Корабли изредка появлялись у берегов острова, привозя чай, настоящий сахар и маленькие предметы роскоши, в том числе гордость Китти – хрупкий фарфоровый чайный сервиз. На открытых окнах вскоре затрепетали занавески из зеленого бенгальского хлопка, но ни картин, ни вилок в доме пока не было. Не беда! Через три месяца должен родиться Уильям Генри – Китти твердо знала, что ее следующий ребенок будет мальчиком. А с Мэри было решено подождать – не так долго, как хотел бы Ричард, но все-таки выждать срок. Китти понимала, что не может подарить ему ничего, кроме детей. А их никогда не бывает слишком много: жителей Норфолка повсюду подстерегали опасности. В прошлом году бедный Нат Лукас так неудачно срубил сосну, что она с треском обрушилась прямо на Оливию, держащую на руках малыша Уильяма, и близнецов, цеплявшихся за ее юбку. Оливия и Уильям спаслись чудом, но Мэри и Сара умерли мгновенно. Да, детей должно быть много. Тяжело видеть, как они умирают, но надо быть благодарными за тех, кого Бог пощадил.

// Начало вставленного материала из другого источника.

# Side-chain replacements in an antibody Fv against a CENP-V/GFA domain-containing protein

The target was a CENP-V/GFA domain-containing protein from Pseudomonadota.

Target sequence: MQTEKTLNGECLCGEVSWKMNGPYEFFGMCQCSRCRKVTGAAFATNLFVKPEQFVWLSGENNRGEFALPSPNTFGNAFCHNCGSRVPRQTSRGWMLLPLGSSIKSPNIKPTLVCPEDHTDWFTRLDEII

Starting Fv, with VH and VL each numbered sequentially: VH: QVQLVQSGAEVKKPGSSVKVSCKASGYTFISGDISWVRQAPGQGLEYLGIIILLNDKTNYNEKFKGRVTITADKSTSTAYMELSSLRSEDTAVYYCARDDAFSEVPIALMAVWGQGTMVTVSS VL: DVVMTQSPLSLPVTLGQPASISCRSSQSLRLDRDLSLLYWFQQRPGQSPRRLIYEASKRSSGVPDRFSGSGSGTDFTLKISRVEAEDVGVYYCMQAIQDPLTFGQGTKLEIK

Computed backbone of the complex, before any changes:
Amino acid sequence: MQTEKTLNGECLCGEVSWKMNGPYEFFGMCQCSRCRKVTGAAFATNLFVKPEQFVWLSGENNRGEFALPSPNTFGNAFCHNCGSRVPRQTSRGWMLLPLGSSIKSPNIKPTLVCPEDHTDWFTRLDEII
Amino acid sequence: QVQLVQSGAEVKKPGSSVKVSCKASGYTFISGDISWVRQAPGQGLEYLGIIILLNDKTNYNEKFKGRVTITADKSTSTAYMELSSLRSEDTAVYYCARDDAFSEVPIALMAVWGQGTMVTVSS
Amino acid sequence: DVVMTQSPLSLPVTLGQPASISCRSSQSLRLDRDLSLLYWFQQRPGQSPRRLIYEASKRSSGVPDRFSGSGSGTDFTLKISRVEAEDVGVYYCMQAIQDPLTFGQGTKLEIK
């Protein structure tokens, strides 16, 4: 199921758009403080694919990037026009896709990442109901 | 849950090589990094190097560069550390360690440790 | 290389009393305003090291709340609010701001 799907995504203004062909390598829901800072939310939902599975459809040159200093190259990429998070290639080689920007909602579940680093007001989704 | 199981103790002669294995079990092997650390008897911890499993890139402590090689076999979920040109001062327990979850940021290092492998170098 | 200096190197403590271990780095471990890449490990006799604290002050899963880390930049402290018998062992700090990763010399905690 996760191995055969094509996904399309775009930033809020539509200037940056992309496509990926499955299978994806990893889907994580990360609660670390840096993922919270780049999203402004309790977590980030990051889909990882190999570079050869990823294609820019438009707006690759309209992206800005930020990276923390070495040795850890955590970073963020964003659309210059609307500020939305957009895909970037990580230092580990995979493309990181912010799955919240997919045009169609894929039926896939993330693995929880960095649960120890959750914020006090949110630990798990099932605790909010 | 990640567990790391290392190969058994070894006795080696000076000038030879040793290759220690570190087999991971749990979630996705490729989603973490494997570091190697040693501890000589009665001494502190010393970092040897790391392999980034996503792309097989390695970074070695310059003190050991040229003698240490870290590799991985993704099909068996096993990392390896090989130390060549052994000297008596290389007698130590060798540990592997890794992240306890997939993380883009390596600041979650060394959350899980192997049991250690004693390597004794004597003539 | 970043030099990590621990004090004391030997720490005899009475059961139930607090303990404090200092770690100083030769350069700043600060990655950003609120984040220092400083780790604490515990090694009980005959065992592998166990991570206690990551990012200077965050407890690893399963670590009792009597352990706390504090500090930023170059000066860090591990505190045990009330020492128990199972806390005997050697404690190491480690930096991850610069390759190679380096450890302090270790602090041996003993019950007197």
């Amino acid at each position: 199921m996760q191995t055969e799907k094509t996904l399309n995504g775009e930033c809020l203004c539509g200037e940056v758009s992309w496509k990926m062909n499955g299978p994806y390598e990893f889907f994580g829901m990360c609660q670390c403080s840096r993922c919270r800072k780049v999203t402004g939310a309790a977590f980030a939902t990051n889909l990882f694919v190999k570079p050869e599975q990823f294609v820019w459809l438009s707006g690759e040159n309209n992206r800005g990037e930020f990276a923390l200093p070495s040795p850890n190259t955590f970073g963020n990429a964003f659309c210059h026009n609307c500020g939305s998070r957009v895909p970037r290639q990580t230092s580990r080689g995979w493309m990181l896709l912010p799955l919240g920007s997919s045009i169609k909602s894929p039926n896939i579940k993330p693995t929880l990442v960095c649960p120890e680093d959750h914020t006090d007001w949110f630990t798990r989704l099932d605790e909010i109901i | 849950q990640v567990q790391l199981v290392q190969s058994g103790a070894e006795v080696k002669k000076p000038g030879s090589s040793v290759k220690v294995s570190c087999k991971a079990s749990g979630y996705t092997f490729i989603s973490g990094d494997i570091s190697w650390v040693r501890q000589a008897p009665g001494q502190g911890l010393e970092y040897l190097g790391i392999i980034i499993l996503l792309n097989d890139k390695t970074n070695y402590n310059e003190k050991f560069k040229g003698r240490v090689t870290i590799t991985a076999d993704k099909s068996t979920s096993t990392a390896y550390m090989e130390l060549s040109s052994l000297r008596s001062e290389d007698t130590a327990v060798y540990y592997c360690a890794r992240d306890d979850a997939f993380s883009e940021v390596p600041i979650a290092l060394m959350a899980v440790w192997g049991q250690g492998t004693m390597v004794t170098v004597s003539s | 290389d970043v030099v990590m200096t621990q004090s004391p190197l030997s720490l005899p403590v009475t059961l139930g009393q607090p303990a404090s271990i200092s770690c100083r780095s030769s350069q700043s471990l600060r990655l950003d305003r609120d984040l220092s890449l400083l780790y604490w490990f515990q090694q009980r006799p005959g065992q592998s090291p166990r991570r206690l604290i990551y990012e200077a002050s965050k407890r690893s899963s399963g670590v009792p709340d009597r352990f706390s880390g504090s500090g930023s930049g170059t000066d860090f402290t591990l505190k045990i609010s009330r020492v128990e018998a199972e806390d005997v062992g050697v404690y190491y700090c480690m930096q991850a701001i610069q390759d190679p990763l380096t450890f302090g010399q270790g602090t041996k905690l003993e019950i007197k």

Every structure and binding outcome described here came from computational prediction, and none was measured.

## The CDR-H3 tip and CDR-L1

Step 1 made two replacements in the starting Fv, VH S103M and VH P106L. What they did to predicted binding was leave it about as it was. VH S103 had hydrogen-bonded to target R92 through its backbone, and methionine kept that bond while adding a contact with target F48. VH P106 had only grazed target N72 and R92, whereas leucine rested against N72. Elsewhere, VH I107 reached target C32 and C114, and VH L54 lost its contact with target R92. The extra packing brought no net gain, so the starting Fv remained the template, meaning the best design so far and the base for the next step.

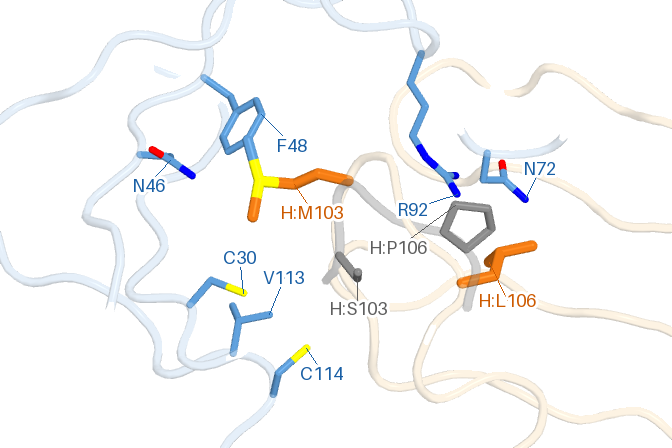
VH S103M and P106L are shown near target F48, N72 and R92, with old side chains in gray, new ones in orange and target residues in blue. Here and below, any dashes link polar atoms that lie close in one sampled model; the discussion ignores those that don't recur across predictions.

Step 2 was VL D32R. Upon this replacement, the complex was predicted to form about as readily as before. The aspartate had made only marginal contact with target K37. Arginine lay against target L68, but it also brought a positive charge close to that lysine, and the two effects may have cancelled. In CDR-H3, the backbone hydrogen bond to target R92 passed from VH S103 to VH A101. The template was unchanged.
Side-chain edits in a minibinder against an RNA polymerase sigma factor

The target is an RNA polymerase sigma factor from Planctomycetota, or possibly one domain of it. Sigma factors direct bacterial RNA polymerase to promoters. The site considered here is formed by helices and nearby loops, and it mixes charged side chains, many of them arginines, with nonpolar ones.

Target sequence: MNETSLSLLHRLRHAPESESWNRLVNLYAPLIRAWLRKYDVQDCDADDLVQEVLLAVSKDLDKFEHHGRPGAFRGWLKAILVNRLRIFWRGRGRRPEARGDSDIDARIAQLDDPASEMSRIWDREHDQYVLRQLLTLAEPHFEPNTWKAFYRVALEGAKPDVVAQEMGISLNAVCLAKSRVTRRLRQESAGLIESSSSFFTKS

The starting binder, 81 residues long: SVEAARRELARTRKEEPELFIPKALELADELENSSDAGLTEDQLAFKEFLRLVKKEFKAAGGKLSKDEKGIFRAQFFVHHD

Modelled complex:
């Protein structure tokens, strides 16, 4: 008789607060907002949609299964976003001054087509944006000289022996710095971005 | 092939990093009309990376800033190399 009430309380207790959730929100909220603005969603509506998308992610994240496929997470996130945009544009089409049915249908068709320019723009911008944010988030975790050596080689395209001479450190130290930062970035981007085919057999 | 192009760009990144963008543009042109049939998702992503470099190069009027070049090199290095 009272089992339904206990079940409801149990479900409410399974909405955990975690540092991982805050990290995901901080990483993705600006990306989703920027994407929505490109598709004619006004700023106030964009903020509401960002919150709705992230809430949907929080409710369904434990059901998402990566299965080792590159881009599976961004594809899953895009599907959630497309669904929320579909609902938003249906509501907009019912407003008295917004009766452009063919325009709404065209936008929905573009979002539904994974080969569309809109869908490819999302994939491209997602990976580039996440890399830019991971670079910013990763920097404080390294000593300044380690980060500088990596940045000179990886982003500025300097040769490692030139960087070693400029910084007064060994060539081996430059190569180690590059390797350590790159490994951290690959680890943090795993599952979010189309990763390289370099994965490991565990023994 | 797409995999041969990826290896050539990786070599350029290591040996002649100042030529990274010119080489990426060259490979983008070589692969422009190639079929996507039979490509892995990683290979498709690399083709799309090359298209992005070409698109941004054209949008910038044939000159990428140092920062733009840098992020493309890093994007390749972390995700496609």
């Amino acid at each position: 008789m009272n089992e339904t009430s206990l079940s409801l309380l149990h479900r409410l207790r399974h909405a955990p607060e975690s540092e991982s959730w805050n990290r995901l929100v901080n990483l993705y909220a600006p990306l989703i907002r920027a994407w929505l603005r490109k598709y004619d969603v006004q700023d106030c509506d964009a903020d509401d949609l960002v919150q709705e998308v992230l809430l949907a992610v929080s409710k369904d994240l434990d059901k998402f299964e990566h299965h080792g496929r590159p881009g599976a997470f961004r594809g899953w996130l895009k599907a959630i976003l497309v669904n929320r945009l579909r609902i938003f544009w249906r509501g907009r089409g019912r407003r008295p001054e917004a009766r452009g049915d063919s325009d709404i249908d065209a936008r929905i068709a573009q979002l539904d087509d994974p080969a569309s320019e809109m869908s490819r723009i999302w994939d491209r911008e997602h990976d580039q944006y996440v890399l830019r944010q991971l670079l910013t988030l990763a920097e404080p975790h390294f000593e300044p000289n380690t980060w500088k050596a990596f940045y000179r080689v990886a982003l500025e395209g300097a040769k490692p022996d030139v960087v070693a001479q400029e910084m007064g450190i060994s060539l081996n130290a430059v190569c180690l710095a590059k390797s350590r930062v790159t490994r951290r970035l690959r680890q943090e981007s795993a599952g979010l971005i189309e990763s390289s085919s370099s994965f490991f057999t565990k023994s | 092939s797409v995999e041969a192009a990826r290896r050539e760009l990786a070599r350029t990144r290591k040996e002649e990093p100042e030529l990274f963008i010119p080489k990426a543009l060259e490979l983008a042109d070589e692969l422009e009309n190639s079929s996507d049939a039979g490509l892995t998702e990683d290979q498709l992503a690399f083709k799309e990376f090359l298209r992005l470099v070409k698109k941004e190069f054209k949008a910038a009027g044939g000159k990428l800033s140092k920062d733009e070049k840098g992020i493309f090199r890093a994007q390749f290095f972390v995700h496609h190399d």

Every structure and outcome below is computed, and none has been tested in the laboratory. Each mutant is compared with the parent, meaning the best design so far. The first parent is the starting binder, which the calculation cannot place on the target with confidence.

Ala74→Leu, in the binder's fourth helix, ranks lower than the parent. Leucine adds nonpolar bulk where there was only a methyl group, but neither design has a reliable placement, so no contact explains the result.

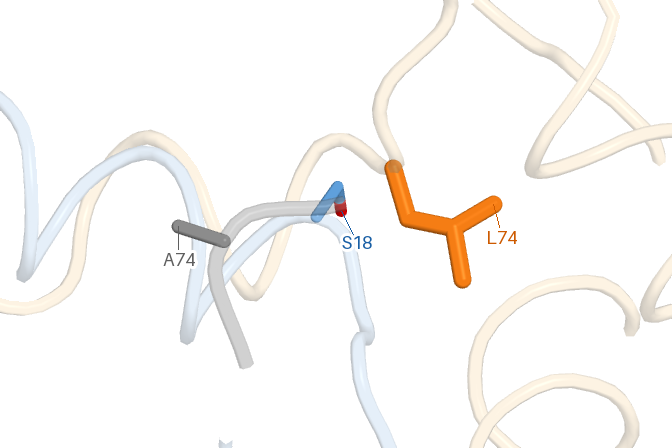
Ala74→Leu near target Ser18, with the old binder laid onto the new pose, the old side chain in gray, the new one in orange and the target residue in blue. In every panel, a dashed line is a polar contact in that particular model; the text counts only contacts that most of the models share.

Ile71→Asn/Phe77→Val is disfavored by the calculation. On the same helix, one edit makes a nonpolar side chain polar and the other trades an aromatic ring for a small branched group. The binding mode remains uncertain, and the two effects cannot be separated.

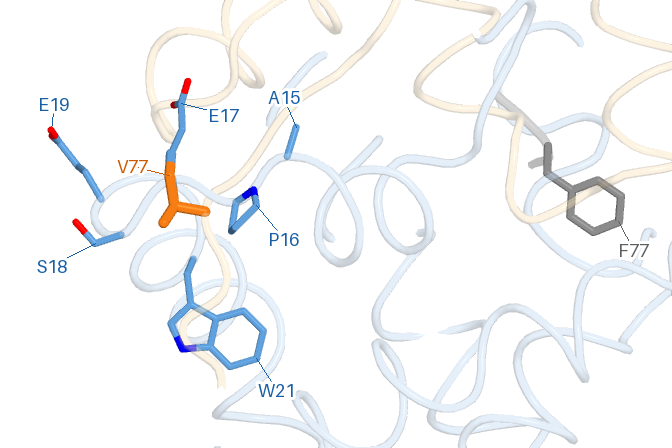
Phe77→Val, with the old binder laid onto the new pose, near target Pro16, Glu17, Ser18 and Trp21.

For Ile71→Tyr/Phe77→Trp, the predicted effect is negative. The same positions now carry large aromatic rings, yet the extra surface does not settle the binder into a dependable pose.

В жизнь Китти прочно вошла радость – потому что она любила и была любима, потому что ее дочь отличалась крепким здоровьем, а сын, растущий у нее в животе, непрестанно бил ножкой. Китти сожалела только об отъезде Стивена. Впрочем, без Ричарда ей пришлось бы гораздо тяжелее. Расставания и встречи – обычное дело. Все в мире меняется, все идет своим чередом, и тайное становится явным, лишь когда подступишь к нему вплотную. Стивен уплывает в Англию на корабле, носящем ее имя, а это много значит. «Китти» убережет его от беды, рассекая волны, словно нож – масло.
– Ты оставишь нам Тобиаса? – спросила Китти.

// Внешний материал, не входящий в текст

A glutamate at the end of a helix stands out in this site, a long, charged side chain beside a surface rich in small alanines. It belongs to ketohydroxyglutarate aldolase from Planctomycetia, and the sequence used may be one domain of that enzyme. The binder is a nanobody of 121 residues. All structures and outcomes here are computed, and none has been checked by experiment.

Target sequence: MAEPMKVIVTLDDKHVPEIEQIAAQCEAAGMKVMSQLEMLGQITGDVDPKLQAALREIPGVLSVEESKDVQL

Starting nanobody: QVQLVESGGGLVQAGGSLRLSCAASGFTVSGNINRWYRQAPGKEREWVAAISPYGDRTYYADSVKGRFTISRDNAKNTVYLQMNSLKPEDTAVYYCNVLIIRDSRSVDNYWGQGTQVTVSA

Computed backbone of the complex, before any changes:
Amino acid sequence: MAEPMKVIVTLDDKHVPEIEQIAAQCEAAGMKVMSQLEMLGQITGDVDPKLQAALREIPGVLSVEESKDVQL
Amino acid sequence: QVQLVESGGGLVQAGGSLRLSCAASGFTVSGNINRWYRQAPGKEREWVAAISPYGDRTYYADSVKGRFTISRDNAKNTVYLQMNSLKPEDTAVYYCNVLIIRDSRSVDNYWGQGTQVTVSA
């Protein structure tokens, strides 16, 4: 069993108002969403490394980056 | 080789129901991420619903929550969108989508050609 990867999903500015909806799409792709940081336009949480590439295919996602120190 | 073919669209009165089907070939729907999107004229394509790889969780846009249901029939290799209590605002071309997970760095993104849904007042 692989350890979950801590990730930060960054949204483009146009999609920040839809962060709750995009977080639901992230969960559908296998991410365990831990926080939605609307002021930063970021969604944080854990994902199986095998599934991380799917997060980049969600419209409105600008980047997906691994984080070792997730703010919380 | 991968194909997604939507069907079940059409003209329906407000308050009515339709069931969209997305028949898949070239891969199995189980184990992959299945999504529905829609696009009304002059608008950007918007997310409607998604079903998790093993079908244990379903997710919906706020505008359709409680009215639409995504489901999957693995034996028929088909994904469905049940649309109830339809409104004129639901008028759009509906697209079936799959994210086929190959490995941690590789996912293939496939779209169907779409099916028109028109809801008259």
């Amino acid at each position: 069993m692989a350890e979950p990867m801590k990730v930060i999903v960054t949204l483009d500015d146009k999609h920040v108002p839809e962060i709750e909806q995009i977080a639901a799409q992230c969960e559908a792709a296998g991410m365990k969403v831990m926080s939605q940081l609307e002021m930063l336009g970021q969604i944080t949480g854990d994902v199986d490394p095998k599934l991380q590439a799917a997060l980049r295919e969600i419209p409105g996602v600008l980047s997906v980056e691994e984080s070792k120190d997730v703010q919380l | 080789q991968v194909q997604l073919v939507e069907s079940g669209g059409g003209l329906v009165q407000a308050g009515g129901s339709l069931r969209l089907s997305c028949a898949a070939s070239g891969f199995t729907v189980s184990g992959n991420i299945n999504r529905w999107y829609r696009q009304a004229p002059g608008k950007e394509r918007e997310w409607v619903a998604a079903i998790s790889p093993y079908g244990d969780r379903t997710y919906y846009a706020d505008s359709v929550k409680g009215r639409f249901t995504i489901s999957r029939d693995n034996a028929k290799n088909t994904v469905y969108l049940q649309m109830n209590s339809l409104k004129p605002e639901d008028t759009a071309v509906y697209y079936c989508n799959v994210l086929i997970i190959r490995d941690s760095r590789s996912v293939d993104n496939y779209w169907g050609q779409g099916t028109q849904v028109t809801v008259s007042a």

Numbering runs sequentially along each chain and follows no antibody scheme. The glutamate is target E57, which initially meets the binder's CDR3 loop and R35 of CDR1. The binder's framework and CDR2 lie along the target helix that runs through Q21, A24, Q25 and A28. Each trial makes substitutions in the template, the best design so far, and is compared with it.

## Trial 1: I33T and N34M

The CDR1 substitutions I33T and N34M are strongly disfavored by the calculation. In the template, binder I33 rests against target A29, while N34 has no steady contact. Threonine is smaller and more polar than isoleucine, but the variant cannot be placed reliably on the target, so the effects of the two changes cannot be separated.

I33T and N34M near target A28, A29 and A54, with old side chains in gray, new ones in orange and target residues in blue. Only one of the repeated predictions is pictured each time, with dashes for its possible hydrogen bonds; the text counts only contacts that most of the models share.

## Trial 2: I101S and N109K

Темные брови высоко взлетели, ярко-синие глаза блеснули.
– Расстаться с Тобиасом? Ни за что! Он морской кот, он поплывет со мной куда угодно. Рядом со мной он чувствует себя как дома.
– А ты навестишь майора Росса?
– Непременно.
Ричард задал мучающий его вопрос, провожая Стивена до дороги на Куинсборо.
– Ты не окажешь мне одну любезность, Стивен?
– Какую угодно. Ты хочешь, чтобы я навестил твоего отца? Или кузена Джеймса-аптекаря?
– Только если у тебя хватит времени. Я хочу попросить тебя отвезти письмо Джимми Тислтуэйту в Лондон, на Уимпоул-стрит, и передать ему в собственные руки. Я знаю, что больше никогда не увижусь с ним, поэтому мне будет приятно, если он получит письмо из рук моего самого близкого друга.
– Так я и сделаю. – Возле дороги Стивен стащил парик и с печалью окинул Ричарда взглядом. – Чтобы написать письмо, у тебя в запасе есть целая неделя. Я уплываю на «Китти», если не передумаю.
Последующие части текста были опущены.